The elements 1 and 5 can be used as heating elements concurrently.

The strip 1 only may be used as a heating element; in this case, the strip 5 will be auxiliary; or the strip 5 only may be used as a heating element, in this case the element 1 will be auxiliary. The strip 5 then can be configured as an insertion made of any material, including with non-magnetic properties, and can be placed between the elements 1 and 2.

The device can be operated without using the strip 5. In this case, the magnets 7 press the heating element 1 directly to the material of layers 2, 3 and 4.

There may be the case where the materials 2 and 4 are joined together without using a heat-activated adhesive layer 3. In this case, the temperature and time of exposure to the heat from the heating element should be sufficient to weld the strips (layers) 2,4. There may be another adhesive layer 3 between the strips 2 and 4, and an additional layer of heat- activated adhesive medium can also be placed.
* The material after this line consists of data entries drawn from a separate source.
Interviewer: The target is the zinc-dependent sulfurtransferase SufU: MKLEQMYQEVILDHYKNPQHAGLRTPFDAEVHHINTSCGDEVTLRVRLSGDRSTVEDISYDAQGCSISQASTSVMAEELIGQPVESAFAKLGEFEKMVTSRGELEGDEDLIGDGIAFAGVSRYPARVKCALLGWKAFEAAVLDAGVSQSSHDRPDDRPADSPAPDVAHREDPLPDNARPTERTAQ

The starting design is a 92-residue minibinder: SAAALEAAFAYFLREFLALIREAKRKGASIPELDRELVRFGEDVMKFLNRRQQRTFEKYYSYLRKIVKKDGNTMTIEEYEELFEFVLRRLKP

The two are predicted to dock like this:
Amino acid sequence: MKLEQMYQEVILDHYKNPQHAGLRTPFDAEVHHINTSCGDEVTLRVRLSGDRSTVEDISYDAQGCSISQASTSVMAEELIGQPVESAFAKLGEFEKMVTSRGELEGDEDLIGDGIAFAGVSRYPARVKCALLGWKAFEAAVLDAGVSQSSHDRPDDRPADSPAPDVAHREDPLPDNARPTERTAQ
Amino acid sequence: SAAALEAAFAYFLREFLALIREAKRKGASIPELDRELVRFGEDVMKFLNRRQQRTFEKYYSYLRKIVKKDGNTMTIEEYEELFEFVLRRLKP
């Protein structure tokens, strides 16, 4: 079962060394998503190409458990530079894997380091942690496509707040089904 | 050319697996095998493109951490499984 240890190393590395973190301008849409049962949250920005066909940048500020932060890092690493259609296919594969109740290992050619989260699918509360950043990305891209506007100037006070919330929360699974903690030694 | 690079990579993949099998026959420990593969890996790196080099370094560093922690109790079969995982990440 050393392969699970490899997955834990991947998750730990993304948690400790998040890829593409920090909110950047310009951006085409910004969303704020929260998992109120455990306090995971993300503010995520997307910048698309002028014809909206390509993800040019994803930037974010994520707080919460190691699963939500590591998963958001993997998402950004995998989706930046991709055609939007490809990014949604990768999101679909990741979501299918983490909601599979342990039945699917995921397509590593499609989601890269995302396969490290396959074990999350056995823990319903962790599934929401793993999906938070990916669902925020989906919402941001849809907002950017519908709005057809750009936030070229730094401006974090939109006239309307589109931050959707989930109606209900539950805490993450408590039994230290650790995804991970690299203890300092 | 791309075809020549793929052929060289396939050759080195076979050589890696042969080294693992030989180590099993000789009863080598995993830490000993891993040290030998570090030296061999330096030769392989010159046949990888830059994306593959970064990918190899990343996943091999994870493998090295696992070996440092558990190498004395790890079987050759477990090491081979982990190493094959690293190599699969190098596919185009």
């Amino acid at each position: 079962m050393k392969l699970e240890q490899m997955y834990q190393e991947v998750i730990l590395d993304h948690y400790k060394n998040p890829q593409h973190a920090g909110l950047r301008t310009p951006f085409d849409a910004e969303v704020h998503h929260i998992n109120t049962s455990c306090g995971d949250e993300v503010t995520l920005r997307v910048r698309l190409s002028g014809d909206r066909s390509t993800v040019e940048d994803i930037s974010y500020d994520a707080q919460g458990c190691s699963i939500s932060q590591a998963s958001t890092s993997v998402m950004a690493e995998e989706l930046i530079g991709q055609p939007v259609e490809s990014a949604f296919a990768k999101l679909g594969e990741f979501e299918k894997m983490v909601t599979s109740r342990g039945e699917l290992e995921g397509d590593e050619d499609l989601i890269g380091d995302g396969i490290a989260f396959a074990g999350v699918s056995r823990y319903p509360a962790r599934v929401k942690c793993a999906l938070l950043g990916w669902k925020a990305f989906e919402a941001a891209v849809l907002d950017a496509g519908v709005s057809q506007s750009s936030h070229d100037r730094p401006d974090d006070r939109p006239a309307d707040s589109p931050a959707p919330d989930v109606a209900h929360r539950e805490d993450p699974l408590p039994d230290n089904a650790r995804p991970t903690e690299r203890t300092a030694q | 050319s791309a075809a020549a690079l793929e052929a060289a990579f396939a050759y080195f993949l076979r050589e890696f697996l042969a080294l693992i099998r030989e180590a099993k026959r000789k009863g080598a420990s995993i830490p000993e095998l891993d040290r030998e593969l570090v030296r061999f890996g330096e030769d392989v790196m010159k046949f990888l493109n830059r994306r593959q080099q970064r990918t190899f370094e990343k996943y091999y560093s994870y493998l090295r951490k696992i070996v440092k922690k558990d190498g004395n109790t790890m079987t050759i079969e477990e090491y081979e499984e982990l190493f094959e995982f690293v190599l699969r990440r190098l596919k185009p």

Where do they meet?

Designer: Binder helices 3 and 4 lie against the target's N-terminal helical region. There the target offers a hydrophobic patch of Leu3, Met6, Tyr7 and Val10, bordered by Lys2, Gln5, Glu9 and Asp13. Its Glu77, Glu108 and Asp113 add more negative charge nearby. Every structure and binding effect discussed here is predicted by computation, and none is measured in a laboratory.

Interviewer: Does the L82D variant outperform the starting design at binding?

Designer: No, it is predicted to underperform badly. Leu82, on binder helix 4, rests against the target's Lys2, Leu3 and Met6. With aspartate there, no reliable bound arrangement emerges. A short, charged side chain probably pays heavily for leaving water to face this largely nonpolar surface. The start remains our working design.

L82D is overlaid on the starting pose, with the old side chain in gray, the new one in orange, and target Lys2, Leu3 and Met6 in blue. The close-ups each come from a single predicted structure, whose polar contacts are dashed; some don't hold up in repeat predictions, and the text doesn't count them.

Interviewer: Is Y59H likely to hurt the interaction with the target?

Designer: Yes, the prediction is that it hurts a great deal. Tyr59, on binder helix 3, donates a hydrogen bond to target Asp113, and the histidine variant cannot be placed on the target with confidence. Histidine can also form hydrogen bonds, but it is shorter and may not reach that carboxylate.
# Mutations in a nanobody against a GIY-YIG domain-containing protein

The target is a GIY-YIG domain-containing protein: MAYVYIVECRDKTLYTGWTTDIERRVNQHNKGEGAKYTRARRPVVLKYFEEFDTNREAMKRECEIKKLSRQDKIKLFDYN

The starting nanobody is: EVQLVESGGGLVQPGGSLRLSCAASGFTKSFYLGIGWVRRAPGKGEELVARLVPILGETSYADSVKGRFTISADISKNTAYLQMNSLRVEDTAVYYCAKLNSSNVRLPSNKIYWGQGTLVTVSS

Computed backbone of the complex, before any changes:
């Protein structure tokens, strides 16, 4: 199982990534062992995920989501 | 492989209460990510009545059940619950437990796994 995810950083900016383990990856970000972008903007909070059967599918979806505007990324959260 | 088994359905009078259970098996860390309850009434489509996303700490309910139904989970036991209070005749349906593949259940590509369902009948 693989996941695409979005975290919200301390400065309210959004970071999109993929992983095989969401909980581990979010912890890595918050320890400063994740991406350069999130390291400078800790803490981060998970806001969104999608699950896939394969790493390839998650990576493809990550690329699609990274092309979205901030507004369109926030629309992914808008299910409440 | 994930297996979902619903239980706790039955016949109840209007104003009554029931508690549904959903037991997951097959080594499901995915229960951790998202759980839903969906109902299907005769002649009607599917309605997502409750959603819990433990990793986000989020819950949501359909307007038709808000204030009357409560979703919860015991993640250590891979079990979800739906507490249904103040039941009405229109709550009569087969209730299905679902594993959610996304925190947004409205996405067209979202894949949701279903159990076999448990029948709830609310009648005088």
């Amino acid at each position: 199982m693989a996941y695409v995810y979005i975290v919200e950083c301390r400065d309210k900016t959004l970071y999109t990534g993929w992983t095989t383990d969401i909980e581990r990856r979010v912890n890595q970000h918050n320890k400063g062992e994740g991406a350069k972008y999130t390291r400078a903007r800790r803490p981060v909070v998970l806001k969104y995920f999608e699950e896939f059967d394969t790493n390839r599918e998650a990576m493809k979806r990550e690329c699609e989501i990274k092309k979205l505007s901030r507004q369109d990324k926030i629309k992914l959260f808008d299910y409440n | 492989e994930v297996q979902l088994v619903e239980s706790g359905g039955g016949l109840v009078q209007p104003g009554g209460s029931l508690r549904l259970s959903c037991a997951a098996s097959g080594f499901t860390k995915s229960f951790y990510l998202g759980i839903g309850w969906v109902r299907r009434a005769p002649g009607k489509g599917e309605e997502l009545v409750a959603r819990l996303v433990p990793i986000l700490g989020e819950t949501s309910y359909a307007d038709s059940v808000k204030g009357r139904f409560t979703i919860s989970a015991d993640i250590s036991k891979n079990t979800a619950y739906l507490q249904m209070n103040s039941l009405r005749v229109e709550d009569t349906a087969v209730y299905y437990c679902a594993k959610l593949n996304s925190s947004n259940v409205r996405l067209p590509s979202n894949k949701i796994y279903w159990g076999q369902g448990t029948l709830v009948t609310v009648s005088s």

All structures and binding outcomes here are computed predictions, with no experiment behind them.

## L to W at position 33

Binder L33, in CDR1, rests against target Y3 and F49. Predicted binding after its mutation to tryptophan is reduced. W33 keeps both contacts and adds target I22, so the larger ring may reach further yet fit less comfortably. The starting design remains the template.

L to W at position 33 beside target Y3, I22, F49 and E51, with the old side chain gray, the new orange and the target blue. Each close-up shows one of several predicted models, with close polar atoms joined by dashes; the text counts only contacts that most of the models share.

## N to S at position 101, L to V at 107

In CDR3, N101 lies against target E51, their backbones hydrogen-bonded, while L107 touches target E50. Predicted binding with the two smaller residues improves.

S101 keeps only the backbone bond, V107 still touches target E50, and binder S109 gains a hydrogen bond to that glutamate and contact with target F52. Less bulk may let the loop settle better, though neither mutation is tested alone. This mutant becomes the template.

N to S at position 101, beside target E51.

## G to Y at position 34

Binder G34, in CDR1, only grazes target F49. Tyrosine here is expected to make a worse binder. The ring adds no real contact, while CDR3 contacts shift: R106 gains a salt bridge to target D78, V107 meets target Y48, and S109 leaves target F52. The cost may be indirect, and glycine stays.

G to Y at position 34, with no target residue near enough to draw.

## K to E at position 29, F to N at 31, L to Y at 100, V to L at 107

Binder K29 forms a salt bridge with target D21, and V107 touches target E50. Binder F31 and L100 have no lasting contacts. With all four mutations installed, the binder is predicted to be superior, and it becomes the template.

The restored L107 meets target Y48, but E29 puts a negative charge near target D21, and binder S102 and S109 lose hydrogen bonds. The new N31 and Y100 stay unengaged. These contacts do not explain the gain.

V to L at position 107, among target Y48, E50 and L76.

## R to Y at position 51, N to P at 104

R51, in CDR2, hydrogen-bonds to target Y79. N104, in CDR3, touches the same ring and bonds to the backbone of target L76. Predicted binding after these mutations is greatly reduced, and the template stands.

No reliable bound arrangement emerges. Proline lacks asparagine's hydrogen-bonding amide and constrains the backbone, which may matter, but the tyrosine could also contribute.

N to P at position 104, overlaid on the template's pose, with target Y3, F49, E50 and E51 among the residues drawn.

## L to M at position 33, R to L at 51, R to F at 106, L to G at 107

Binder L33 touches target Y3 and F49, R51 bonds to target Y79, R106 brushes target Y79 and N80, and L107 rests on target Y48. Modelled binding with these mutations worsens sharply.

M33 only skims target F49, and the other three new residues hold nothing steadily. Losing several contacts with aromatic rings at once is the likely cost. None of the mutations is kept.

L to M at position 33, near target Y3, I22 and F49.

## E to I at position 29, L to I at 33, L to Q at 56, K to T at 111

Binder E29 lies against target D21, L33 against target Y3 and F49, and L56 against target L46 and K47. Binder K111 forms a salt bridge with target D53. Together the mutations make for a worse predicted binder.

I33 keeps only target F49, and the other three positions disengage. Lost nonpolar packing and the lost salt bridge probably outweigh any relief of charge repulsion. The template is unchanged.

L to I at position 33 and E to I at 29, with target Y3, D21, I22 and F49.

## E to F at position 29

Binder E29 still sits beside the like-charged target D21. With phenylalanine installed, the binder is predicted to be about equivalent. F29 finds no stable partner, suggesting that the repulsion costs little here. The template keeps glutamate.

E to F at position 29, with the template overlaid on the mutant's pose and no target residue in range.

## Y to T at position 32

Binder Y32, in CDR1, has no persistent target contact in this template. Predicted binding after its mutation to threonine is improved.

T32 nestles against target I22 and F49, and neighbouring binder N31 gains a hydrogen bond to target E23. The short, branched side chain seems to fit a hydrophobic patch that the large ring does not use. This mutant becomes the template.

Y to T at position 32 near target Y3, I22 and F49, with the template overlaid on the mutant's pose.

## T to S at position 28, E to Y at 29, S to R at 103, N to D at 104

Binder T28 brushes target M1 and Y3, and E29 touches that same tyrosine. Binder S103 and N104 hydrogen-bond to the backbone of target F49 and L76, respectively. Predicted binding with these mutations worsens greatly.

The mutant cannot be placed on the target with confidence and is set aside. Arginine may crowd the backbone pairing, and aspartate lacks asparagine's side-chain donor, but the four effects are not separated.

In this case, the temperature and time of exposure to the heat from the heating element 1 or 1 and 4 shall be sufficient to activate the adhesive layer 3 or a layer of a hot melt adhesive composition.

Industrial applicability Thus, the embodiment of the claimed invention results in expanding the range of devices (a magnetic welding machine) for joining dissimilar materials through the creation of an original efficient device for joining materials which has high reliability and durability, the possibility of implementing its function and low-cost serial production.